The journey to entwine electrical and magnetic forces culminated with Einstein. But it has scampered across thousands of years, winding through myth, dogma, experimentation, and, finally, mathematics. The fact that these phenomena are facets of each other came as a surprise. Consider this: The name “electromagnetic,” one of the many words that Ørsted coined, contains within it William Gilbert’s cranky christening five hundred years ago of the word “electricity” from the Greek word for “amber” as well as Homer’s telling of the tale of the ancient hero-king Magnes nearly three thousand years ago, patched onto the evolution of those ideas in the centuries since. Were we to magically erase all that rich history and metaphor embedded in the current label and name the electromagnetic force anew, knowing what we know about physics today, we would give it a label that clearly indicates that magnetism and electricity are the same thing.
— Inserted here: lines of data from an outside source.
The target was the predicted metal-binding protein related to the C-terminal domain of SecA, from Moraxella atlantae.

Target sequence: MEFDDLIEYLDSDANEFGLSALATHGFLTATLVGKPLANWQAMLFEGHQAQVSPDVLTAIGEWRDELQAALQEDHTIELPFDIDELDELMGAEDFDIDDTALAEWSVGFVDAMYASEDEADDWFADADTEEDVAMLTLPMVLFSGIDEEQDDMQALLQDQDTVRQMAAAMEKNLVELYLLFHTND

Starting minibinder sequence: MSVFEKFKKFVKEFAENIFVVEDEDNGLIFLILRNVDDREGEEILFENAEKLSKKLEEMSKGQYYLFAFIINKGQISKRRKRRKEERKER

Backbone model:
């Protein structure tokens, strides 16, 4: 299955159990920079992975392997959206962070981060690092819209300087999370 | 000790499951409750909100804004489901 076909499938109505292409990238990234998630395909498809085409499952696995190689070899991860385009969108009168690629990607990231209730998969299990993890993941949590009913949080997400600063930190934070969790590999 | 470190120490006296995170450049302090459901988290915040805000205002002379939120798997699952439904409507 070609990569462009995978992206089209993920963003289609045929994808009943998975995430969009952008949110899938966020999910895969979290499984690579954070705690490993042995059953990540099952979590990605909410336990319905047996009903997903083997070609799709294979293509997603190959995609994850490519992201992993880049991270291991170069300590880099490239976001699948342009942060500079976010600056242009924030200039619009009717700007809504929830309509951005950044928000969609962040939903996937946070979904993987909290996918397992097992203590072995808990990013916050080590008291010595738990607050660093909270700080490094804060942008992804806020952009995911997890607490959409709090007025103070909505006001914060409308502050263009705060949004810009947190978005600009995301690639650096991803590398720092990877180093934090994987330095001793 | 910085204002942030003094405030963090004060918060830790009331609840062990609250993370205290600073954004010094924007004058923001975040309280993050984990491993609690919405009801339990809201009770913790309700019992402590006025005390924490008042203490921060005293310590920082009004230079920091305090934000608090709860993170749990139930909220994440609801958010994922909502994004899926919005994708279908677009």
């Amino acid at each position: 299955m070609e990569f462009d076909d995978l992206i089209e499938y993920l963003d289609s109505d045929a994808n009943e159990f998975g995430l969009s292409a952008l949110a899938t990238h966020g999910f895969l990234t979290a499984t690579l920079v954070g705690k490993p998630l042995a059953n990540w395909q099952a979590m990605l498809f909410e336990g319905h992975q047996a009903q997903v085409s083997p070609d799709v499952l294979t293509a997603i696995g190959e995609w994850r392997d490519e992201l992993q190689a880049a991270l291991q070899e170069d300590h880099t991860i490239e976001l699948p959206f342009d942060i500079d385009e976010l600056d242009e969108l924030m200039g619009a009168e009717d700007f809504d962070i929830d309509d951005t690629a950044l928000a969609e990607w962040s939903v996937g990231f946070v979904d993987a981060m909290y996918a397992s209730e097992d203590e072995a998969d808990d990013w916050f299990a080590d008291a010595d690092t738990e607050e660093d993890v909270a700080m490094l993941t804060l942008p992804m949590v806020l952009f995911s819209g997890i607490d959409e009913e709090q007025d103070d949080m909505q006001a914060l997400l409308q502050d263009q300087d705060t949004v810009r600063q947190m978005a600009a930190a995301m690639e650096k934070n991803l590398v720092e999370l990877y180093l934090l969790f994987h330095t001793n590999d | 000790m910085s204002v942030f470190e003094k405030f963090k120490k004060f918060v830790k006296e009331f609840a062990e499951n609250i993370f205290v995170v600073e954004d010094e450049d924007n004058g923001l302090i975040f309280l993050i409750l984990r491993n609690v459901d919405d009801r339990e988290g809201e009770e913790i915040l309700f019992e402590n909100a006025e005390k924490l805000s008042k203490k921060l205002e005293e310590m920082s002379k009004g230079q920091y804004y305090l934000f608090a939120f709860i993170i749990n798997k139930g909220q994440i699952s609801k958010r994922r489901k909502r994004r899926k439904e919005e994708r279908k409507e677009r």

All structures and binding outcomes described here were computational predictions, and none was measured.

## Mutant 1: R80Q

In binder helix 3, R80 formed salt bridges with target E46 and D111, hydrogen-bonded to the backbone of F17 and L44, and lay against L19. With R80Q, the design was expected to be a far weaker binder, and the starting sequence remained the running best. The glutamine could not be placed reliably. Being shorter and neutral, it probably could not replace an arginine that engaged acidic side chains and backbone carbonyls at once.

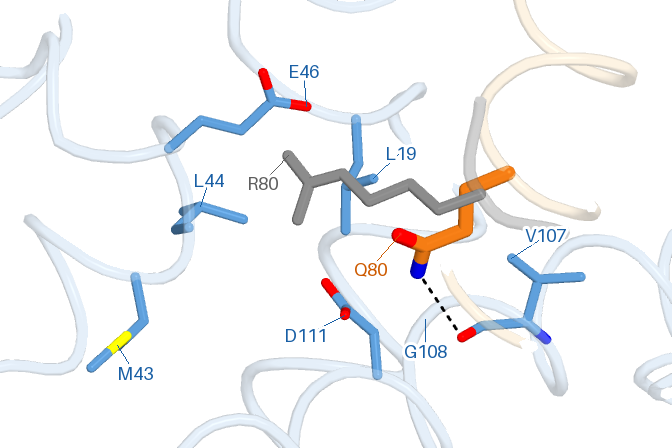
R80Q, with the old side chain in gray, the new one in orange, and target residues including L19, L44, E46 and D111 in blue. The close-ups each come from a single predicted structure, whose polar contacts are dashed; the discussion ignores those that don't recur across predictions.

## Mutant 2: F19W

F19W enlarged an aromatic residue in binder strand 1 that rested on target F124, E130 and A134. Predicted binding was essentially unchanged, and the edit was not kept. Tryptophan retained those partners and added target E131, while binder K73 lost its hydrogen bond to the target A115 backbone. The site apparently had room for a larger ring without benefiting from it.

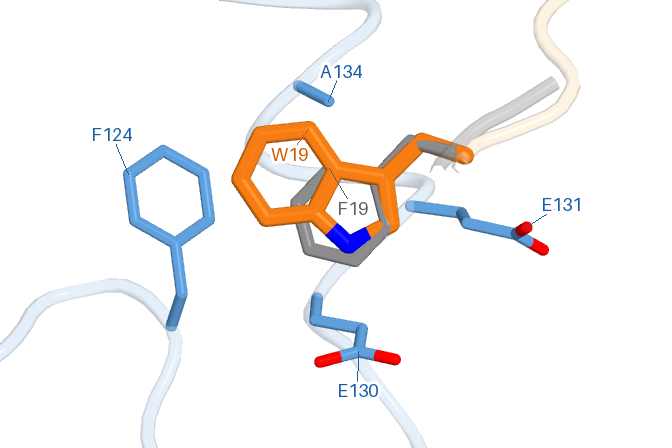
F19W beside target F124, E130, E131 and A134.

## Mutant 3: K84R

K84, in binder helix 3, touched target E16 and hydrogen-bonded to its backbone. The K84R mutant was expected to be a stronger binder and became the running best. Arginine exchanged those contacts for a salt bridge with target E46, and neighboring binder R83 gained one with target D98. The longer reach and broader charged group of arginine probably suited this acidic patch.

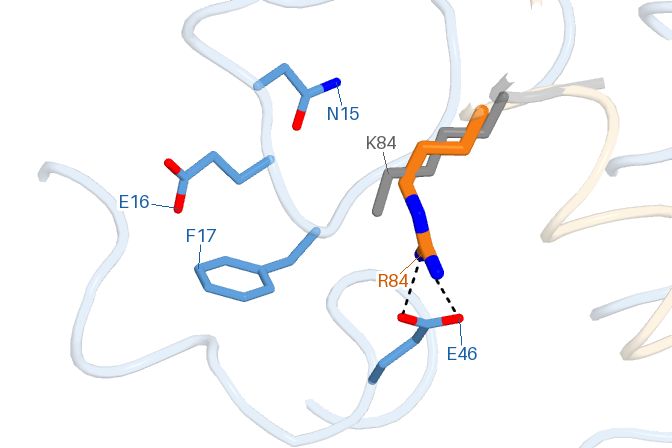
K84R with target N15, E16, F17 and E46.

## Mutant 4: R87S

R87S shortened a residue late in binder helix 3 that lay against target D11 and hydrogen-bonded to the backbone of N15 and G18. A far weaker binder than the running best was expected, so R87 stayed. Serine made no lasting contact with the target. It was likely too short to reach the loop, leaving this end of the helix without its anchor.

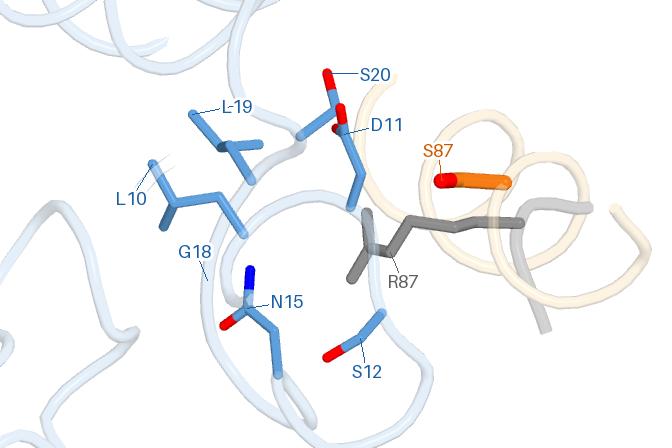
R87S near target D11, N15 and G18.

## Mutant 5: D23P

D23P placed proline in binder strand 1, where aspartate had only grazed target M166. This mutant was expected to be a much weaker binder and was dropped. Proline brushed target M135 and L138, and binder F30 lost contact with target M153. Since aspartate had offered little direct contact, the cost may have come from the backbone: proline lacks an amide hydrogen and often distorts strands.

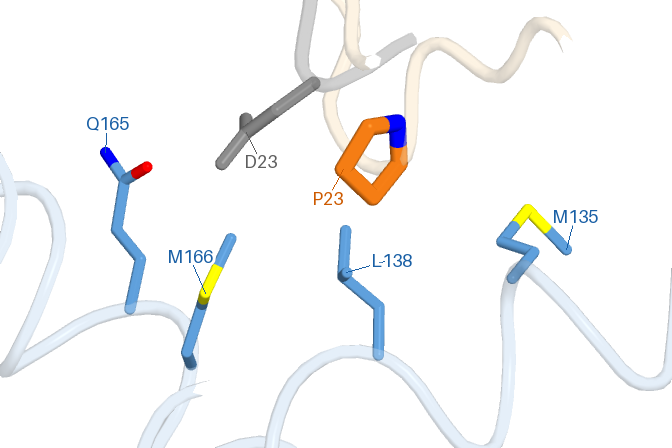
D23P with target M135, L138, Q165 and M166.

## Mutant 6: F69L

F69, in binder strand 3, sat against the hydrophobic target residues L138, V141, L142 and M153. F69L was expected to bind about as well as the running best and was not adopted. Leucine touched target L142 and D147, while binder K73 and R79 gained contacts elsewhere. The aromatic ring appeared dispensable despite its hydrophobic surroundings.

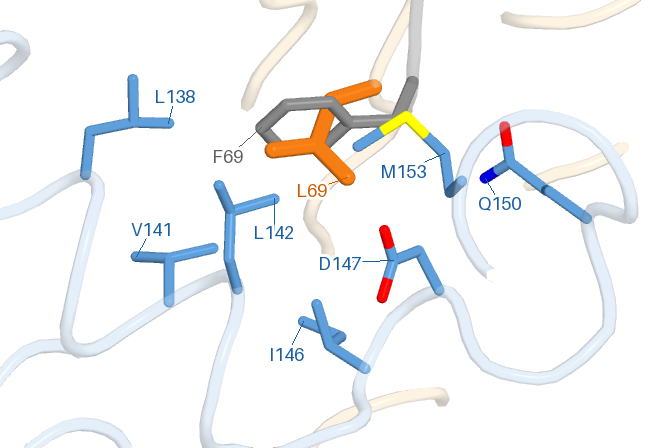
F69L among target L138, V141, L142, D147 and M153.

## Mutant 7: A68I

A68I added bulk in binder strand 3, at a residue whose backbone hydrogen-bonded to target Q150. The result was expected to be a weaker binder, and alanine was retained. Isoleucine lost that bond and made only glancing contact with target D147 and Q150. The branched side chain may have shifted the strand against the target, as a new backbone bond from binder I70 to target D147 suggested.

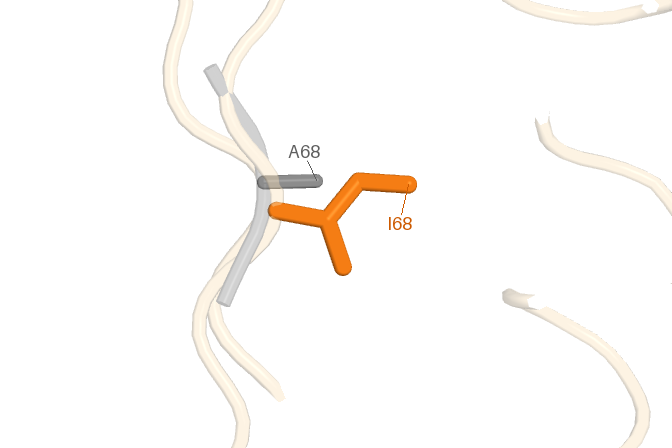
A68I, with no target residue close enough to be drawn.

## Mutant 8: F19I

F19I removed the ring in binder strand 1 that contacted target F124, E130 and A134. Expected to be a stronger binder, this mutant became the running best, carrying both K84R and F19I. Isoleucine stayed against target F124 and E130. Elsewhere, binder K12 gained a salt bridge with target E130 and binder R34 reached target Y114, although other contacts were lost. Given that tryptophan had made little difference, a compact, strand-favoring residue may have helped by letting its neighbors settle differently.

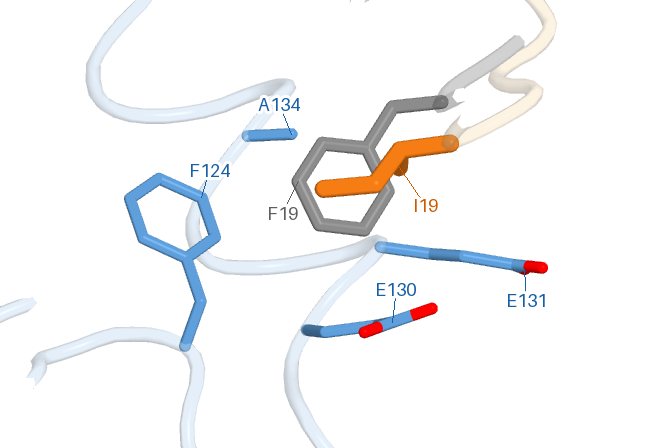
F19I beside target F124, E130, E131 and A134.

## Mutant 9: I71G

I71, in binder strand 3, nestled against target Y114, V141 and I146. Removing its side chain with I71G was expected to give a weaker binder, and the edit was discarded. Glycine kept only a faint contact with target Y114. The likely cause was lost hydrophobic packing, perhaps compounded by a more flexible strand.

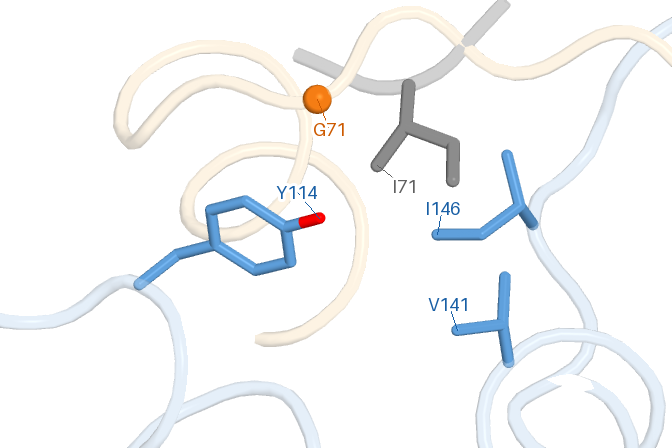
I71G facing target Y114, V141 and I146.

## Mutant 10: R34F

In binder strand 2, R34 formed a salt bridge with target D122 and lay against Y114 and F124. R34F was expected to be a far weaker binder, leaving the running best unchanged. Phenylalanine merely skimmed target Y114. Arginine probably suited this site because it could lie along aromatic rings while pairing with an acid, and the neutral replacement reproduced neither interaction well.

The electromagnetic force is one foundation on which the whole universe rests, at play in each single small piece of each atom. The electromagnetic field can manifest itself as waves, or vibrations, that can be any length. We see some of the tiny waves in the form of light and color, which means, by definition, that light is also electromagnetic. By a pleasing symmetry of nature, the charges all seem to balance one another out most of the time, making the universe electromagnetically neutral. Most of the time, we aren’t even aware of the electromagnetic force that is so powerfully at work.
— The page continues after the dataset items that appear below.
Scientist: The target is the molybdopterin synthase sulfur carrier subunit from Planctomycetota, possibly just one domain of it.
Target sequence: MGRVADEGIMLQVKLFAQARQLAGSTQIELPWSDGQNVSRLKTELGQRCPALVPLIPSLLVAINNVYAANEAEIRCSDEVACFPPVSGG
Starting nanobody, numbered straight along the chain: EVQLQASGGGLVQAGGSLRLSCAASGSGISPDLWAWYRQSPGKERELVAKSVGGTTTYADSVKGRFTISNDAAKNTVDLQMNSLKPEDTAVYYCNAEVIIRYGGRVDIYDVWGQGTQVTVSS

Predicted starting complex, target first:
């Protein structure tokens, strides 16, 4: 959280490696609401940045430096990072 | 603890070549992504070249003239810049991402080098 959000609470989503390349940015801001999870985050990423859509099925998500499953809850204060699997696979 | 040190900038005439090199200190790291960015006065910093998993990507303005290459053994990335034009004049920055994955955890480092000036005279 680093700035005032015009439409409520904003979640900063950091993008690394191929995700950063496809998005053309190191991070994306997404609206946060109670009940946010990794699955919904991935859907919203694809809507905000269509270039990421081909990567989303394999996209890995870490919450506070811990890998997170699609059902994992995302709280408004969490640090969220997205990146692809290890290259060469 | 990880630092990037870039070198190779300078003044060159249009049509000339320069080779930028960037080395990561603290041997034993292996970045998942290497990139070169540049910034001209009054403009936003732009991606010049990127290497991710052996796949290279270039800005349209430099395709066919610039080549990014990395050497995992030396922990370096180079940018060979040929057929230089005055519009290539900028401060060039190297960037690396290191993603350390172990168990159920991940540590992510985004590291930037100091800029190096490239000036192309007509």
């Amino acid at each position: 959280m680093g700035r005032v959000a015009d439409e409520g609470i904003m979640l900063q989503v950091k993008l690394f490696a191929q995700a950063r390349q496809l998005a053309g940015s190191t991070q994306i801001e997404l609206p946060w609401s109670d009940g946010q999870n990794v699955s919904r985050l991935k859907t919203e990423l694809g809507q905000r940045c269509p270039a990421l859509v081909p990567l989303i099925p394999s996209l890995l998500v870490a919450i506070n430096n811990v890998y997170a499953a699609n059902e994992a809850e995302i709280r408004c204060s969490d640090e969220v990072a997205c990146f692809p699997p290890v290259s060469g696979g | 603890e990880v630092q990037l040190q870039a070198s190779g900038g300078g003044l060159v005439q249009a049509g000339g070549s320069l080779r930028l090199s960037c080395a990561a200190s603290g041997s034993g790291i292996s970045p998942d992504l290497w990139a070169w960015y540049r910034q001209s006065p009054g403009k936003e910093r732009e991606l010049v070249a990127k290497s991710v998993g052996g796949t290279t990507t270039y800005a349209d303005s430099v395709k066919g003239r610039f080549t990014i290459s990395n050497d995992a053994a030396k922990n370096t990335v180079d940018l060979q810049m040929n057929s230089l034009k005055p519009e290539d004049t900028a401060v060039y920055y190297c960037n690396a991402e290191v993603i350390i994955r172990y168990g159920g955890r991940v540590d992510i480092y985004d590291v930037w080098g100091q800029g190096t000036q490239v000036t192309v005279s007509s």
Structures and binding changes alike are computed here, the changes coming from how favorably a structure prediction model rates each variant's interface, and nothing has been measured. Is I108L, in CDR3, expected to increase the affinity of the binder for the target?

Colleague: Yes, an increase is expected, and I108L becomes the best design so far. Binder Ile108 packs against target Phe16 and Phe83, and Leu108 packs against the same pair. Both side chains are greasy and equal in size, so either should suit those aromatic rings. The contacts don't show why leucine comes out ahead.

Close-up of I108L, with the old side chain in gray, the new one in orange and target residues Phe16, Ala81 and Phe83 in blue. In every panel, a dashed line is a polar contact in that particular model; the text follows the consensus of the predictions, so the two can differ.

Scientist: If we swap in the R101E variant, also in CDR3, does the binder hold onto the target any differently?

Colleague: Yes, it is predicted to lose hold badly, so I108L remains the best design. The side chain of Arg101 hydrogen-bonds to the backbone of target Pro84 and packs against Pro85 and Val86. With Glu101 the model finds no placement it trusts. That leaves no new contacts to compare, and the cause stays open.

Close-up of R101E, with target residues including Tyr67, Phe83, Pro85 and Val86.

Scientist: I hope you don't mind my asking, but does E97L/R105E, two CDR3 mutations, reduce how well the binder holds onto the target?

So, the electrical force is produced by charged particles. Electricity, on the other hand, is electrons in motion. The earliest forms of electricity that scientists became aware of were what today we would call static electricity. A spark is static electricity, and so is lightning and so is the emanation from rubbed amber that attracts a piece of fluff, the phenomenon that led Gilbert to name electricity in the first place.
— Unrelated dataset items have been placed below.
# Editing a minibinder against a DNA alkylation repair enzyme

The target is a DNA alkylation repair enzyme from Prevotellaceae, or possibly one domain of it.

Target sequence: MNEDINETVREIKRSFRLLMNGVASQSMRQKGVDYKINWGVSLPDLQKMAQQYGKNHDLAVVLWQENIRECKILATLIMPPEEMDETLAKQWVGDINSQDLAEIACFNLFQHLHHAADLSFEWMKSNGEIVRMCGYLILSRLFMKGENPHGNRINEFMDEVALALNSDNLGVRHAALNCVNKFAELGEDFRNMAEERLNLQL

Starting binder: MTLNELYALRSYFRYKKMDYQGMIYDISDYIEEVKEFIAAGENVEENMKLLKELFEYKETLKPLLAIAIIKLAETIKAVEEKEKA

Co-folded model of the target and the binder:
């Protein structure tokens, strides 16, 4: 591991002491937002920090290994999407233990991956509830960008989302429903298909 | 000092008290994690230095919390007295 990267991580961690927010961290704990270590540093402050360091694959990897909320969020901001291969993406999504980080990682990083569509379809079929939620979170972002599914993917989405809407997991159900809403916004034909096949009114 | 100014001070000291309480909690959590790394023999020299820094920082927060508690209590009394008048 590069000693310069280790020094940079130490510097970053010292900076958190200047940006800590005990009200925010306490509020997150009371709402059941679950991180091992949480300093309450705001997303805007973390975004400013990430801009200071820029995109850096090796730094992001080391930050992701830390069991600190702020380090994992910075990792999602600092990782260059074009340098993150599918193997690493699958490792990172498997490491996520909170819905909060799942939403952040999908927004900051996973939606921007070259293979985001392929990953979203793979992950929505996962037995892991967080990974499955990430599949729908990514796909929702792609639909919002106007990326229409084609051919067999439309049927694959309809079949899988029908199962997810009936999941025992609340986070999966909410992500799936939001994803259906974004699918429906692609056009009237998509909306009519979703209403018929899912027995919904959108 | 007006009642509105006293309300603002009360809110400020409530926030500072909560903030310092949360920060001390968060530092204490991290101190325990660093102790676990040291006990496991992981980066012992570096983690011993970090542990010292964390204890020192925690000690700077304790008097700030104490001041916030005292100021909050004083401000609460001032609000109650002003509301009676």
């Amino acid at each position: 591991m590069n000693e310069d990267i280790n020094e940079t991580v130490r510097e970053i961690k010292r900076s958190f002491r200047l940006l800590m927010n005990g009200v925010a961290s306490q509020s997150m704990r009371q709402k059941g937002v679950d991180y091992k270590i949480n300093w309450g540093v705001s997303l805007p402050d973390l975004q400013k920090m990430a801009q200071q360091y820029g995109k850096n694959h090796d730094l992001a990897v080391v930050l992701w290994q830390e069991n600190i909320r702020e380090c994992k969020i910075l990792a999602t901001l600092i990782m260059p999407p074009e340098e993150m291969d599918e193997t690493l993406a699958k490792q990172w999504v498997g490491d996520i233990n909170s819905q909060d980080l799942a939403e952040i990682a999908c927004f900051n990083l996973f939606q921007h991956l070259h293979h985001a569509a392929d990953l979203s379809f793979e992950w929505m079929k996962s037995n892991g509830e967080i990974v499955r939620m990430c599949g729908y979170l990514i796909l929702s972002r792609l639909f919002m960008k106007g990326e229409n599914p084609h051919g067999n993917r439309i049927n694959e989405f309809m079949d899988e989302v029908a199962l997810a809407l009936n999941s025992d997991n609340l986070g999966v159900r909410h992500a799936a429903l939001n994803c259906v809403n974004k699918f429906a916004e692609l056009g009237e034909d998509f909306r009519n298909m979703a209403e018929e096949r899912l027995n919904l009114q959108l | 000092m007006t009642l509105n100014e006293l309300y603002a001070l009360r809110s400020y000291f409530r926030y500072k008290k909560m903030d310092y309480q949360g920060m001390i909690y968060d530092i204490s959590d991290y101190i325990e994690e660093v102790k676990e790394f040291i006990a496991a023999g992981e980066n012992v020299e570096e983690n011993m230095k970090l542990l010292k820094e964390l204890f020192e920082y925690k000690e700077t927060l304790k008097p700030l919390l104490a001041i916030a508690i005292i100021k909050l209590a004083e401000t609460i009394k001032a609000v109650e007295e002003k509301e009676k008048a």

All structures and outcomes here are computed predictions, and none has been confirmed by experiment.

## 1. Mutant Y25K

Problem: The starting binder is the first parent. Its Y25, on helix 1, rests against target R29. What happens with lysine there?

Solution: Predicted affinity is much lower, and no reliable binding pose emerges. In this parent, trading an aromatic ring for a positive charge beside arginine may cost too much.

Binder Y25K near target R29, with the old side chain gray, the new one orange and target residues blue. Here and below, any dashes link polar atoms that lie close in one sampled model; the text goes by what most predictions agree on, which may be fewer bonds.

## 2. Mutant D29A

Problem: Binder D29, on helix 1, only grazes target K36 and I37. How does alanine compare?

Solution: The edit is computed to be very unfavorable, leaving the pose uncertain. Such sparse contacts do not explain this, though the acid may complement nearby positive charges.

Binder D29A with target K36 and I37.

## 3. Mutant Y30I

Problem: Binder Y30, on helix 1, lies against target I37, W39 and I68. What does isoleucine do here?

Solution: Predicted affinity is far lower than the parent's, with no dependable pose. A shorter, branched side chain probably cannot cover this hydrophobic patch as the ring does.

You’re making static electricity when you rub a balloon on your hair. The balloon steals a few electrons temporarily from your hair, making the balloon slightly negatively charged and your hair slightly positively charged. If you hold the balloon overtop your head, your hair will fly up to meet it. The hair’s positive charge wants to be reunited with the balloon’s negative, and the force between them is strong enough to lift your hair. Eventually, the electrons drift away from the balloon and the hair falls back down. The rubber in the balloon is called an insulator because it doesn’t easily conduct electrical charges. Insulators used to be called “anti-electrics,” and include other things such as glass and wood and plastic. When insulators capture extra electrons, they store them, like the balloon does, rather than pushing them somewhere else. Insulators can also isolate pockets of opposite charges from one another.